Segment Start: RECORDED INFORMATION
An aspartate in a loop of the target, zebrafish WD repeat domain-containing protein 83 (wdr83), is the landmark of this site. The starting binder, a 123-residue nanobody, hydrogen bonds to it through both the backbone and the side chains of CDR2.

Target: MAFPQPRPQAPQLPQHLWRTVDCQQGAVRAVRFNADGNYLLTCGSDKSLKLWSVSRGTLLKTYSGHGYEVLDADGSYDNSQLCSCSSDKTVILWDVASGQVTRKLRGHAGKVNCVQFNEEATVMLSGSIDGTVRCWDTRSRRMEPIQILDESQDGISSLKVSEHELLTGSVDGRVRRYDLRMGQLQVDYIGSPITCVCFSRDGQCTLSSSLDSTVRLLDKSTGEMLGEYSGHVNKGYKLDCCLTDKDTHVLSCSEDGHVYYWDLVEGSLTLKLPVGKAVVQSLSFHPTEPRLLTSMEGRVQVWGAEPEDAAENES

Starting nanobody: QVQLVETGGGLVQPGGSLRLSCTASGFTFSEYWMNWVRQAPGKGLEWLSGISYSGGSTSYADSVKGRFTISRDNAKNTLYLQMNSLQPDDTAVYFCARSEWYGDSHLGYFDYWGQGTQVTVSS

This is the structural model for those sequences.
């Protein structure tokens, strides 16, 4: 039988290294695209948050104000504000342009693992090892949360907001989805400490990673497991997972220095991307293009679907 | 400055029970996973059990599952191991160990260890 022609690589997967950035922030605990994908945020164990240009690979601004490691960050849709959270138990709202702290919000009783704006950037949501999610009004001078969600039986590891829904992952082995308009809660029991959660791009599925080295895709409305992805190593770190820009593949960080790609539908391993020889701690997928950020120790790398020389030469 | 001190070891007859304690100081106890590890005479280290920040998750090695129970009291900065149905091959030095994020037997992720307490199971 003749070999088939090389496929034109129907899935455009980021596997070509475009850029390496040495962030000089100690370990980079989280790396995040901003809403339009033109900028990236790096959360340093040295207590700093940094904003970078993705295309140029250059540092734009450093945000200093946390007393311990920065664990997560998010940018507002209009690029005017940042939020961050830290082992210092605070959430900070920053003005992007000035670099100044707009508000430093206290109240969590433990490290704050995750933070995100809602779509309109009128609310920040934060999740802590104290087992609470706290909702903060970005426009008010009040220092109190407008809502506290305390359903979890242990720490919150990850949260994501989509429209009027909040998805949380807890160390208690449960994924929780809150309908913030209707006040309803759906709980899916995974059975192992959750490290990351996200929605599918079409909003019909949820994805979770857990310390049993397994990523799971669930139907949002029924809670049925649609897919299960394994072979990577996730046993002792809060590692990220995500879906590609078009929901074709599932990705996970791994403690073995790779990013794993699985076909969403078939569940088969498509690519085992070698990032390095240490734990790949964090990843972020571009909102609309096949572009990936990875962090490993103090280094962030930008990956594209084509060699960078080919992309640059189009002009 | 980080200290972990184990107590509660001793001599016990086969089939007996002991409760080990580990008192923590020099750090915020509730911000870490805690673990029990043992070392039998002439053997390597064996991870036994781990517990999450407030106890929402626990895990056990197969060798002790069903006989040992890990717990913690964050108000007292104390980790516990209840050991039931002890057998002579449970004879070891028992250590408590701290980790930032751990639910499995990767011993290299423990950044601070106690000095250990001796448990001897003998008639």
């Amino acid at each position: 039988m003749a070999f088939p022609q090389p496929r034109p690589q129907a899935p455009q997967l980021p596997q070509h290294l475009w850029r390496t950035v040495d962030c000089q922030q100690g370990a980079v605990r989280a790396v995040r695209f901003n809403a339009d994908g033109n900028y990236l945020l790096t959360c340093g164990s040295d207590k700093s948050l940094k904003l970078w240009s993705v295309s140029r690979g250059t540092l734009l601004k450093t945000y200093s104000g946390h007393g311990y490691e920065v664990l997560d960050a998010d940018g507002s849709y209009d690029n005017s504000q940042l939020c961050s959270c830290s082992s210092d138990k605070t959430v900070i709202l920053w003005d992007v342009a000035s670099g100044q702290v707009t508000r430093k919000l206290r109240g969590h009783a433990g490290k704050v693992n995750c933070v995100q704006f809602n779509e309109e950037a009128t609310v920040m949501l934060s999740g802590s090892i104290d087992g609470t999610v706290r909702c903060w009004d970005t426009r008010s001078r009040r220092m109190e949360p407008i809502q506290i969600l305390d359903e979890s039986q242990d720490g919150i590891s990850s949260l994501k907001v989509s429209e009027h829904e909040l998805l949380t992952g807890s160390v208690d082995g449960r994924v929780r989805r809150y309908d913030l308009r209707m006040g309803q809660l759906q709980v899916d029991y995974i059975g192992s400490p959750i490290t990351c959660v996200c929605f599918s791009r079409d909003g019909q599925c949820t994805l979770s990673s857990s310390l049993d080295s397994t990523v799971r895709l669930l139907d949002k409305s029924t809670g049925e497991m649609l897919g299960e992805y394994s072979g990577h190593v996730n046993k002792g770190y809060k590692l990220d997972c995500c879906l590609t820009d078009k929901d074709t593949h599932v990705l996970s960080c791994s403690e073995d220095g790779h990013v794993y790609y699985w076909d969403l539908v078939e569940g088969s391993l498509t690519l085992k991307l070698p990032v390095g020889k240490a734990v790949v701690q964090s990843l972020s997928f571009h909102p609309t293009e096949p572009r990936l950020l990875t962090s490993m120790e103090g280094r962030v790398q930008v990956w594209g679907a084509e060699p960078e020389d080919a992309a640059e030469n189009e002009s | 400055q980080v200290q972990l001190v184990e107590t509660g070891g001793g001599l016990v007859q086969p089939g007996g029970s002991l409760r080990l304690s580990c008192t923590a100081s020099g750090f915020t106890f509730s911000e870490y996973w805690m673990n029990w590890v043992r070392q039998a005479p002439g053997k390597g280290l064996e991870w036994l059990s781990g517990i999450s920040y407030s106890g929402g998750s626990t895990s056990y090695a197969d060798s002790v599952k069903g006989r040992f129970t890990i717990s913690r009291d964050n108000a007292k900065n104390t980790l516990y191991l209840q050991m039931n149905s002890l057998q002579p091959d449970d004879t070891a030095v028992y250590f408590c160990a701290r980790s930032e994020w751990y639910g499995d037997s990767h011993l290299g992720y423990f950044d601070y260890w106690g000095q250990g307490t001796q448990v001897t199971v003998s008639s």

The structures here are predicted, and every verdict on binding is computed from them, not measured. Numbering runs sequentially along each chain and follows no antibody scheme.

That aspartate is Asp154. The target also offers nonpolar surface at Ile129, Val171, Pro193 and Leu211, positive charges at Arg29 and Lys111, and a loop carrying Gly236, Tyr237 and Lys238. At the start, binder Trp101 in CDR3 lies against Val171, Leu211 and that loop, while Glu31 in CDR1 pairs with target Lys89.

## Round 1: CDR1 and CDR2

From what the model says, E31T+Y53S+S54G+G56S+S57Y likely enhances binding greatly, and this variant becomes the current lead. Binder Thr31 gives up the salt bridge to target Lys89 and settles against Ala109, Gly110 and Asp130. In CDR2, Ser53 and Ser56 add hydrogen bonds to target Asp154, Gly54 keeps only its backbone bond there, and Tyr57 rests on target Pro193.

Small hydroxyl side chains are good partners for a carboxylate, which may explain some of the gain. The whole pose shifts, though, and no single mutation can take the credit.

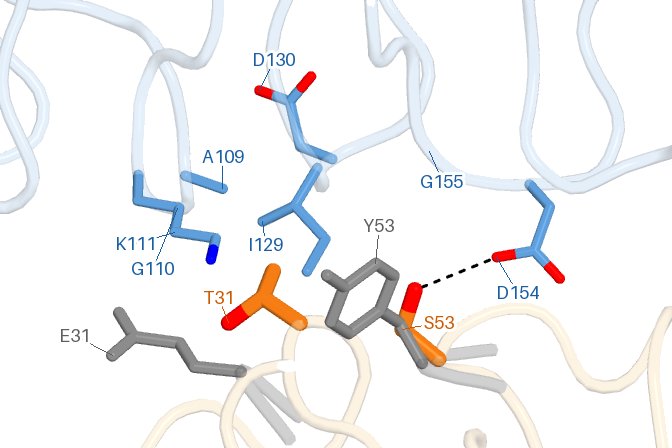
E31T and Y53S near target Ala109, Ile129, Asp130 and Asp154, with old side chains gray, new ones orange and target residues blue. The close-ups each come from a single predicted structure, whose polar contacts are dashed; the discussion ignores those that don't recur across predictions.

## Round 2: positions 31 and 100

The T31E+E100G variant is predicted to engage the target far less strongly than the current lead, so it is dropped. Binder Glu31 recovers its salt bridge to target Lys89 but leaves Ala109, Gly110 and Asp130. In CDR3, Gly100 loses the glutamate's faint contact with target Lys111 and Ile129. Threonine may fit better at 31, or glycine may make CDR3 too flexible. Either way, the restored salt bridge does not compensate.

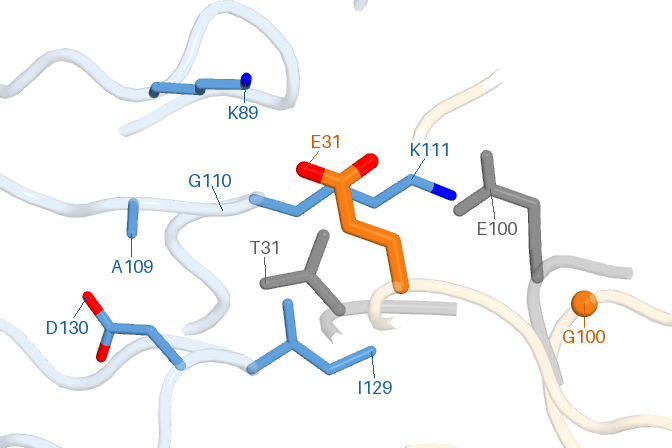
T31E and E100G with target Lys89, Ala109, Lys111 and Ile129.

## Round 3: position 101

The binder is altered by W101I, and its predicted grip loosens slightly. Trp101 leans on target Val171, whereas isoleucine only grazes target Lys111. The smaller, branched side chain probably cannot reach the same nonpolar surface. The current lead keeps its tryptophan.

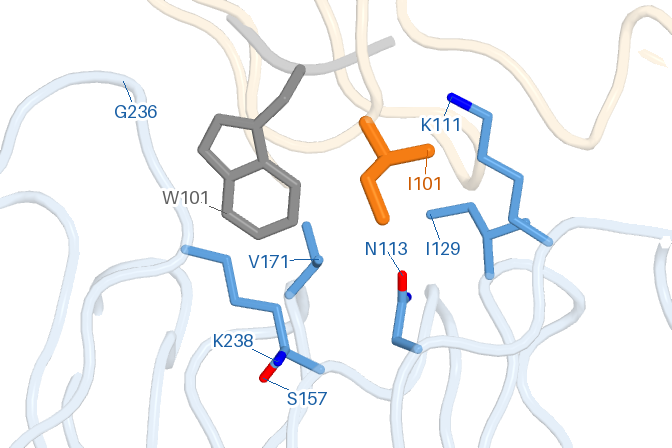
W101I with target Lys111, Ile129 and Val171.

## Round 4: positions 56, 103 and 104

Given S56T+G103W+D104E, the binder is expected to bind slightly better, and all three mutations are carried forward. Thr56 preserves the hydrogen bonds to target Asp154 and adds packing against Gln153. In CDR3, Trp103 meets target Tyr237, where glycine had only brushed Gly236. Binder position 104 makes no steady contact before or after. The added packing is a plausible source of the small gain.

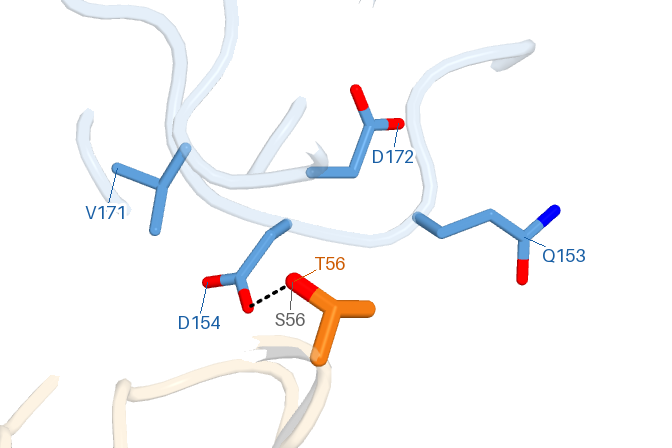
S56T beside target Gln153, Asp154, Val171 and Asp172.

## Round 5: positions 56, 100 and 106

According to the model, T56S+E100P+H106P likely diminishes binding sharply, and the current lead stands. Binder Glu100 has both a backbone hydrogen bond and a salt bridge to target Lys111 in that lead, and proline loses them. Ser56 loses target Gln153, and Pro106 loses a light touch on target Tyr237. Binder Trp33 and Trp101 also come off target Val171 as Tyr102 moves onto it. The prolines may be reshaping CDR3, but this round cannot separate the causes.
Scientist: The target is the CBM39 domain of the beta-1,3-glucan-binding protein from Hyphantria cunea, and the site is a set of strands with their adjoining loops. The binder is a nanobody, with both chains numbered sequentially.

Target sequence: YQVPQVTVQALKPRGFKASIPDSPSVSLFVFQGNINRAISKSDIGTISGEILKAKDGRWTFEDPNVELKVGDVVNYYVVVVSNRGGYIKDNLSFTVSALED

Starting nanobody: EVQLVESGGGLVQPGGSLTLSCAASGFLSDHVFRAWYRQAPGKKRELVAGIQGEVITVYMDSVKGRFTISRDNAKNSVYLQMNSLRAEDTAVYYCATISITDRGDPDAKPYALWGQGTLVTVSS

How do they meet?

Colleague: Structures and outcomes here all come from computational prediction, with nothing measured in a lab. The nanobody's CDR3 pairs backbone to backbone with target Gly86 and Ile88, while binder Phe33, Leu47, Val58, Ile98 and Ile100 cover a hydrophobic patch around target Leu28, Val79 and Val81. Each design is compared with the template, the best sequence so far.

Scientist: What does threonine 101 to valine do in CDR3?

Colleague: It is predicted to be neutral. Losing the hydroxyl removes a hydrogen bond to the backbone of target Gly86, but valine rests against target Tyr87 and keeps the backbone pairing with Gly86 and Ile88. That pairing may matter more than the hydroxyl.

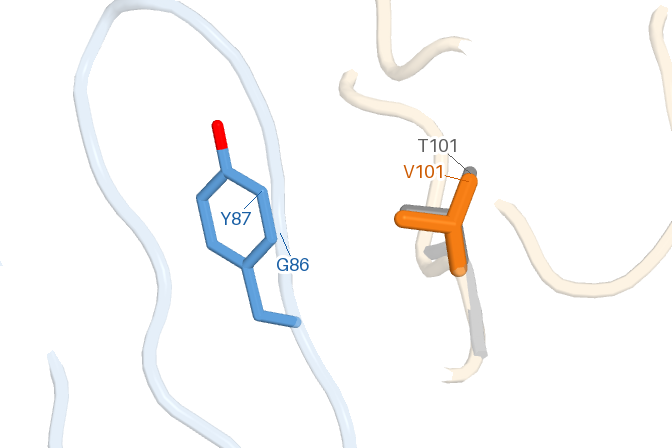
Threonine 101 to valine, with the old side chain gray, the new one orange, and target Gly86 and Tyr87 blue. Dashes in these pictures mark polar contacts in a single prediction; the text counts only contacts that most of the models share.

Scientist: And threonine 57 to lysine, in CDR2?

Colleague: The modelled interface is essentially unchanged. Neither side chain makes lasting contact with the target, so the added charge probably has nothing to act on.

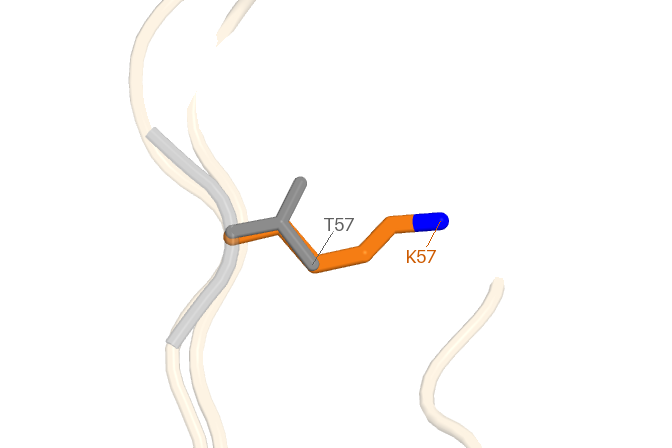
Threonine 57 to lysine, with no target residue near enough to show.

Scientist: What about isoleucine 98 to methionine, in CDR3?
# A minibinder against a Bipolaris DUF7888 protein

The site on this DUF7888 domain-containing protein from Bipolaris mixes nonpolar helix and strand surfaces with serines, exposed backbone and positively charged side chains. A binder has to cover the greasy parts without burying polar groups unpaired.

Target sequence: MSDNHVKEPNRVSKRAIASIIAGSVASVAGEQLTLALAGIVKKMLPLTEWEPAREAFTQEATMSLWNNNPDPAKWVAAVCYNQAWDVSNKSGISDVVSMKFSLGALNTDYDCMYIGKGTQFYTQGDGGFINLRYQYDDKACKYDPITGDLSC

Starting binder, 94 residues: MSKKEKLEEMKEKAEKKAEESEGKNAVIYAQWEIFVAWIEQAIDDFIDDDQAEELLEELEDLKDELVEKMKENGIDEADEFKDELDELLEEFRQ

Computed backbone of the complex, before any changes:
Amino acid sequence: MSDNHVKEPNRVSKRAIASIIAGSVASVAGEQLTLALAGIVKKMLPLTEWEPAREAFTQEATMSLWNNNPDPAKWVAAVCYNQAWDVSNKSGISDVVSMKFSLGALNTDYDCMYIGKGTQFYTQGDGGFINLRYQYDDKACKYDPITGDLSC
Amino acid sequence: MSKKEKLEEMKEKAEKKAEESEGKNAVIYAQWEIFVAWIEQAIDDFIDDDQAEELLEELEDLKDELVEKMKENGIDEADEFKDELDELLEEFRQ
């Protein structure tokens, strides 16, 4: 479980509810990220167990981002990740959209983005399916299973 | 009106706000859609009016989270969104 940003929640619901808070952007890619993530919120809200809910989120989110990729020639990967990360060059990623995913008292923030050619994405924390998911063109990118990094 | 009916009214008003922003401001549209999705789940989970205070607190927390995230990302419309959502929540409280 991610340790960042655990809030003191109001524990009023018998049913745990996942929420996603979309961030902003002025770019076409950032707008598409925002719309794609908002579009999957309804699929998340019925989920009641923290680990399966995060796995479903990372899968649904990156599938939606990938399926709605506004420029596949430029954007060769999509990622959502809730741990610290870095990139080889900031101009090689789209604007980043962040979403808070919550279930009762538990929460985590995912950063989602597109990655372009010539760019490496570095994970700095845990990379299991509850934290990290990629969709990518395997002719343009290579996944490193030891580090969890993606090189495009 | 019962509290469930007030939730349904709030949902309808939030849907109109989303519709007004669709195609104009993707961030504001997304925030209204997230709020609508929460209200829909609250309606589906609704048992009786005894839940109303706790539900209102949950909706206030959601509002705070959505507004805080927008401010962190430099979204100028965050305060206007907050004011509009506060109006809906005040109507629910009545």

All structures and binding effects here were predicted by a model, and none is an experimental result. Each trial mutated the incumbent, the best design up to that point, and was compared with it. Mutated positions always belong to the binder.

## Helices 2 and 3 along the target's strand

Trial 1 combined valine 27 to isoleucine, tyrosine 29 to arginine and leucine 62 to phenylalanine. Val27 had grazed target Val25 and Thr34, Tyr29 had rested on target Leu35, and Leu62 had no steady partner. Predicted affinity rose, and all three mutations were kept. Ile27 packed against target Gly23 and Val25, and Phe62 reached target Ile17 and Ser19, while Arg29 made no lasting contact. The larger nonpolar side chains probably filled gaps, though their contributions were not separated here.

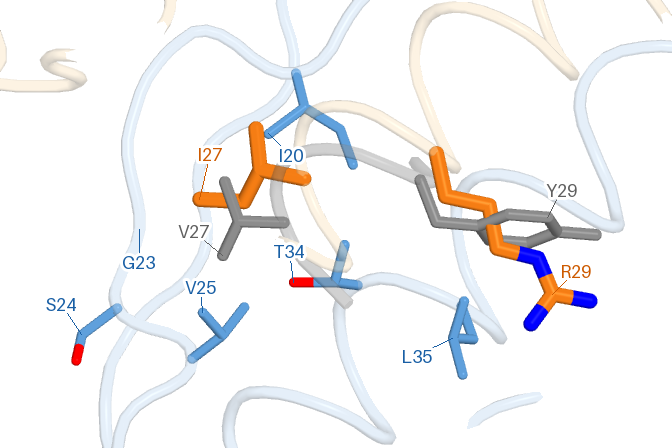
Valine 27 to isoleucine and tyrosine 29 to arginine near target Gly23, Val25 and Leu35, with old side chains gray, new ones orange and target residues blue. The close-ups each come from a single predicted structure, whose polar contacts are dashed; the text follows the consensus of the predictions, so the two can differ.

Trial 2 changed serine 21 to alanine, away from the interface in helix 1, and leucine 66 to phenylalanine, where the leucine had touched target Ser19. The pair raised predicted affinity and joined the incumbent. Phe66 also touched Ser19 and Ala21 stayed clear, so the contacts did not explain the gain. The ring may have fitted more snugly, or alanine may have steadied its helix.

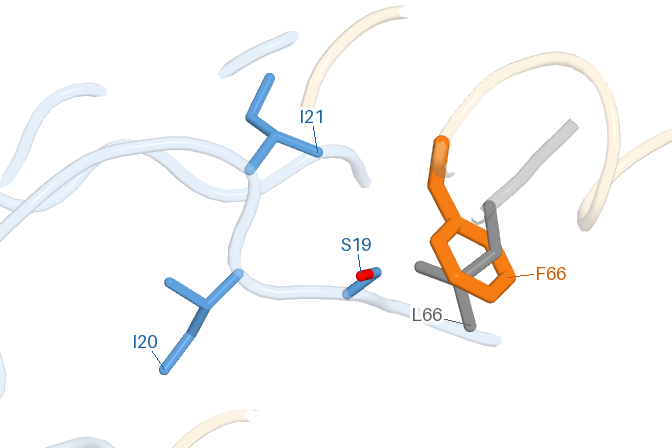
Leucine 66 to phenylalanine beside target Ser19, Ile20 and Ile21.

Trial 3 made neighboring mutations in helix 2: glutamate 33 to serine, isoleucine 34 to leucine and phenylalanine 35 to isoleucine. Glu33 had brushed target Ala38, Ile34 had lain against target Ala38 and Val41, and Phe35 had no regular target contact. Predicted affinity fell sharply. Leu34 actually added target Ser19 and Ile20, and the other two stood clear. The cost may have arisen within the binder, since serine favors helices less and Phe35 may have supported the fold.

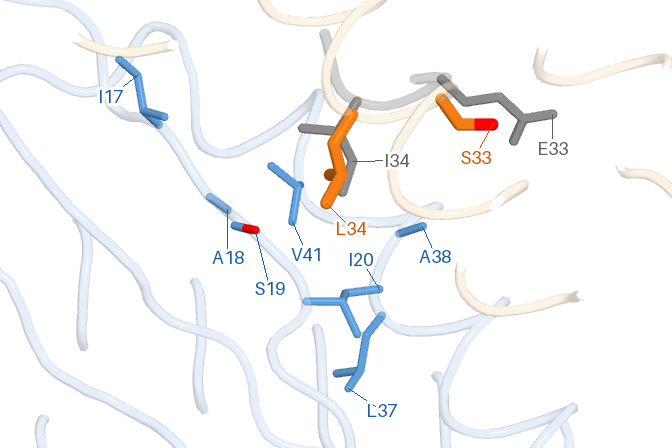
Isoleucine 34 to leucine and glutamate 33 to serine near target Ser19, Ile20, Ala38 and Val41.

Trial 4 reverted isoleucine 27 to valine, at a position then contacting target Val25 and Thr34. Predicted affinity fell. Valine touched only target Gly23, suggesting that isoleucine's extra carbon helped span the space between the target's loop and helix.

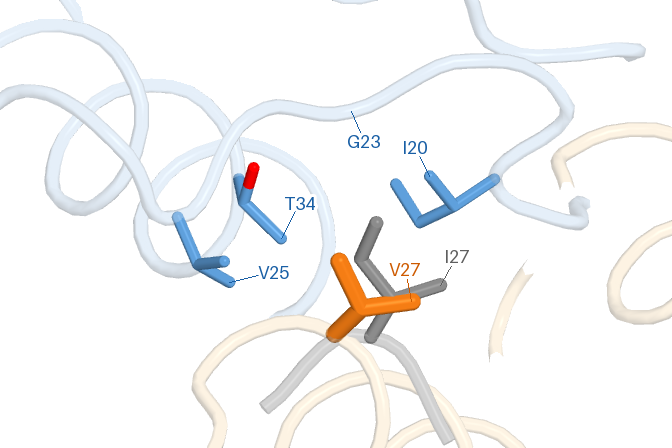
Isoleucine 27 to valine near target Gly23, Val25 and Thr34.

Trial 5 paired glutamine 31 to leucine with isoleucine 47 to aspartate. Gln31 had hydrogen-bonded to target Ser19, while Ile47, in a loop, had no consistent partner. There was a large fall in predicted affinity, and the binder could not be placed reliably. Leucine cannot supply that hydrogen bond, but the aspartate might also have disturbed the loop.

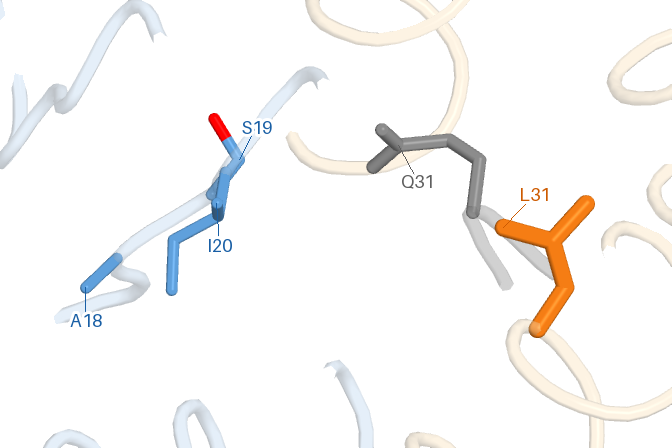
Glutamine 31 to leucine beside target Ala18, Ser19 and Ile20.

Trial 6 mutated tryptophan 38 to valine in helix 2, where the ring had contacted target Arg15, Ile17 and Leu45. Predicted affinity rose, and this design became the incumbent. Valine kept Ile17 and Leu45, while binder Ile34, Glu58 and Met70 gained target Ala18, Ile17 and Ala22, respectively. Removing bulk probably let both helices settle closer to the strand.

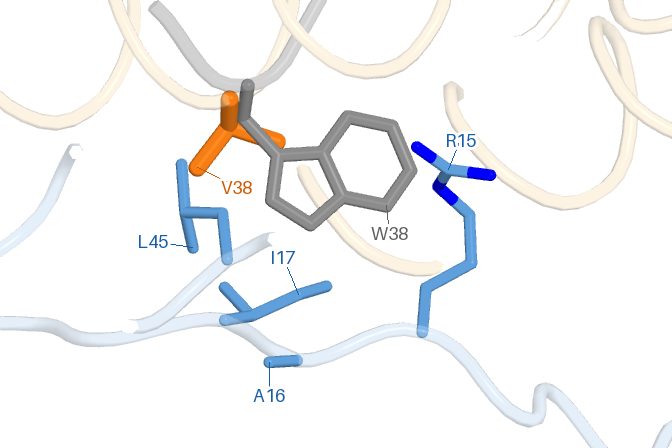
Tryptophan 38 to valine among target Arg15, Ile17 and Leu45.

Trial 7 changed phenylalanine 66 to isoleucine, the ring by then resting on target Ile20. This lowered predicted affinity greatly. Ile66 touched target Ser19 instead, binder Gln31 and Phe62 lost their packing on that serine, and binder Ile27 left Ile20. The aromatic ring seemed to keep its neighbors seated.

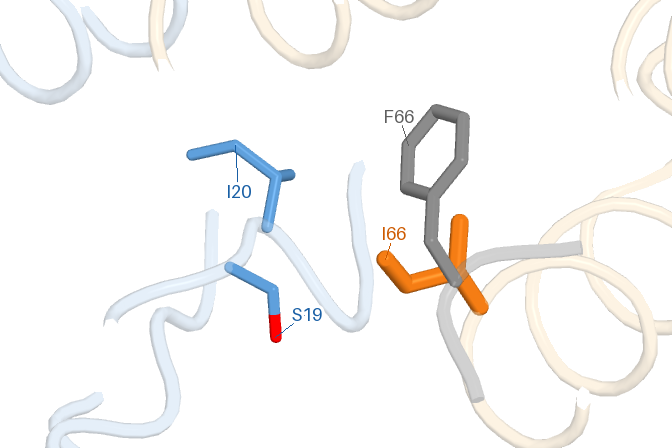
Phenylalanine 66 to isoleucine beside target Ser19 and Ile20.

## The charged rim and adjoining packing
Segment End: RECORDED INFORMATION
EXERCISE AIM. Starting at the line that contains "Trial 3 made" and ending at the line that contains "Isoleucine 27 to valine near", transcribe the material above exactly, excluding pictures.

SOLUTION FOR THIS PROBLEM.
Trial 3 made neighboring mutations in helix 2: glutamate 33 to serine, isoleucine 34 to leucine and phenylalanine 35 to isoleucine. Glu33 had brushed target Ala38, Ile34 had lain against target Ala38 and Val41, and Phe35 had no regular target contact. Predicted affinity fell sharply. Leu34 actually added target Ser19 and Ile20, and the other two stood clear. The cost may have arisen within the binder, since serine favors helices less and Phe35 may have supported the fold.

Isoleucine 34 to leucine and glutamate 33 to serine near target Ser19, Ile20, Ala38 and Val41.

Trial 4 reverted isoleucine 27 to valine, at a position then contacting target Val25 and Thr34. Predicted affinity fell. Valine touched only target Gly23, suggesting that isoleucine's extra carbon helped span the space between the target's loop and helix.

Isoleucine 27 to valine near target Gly23, Val25 and Thr34.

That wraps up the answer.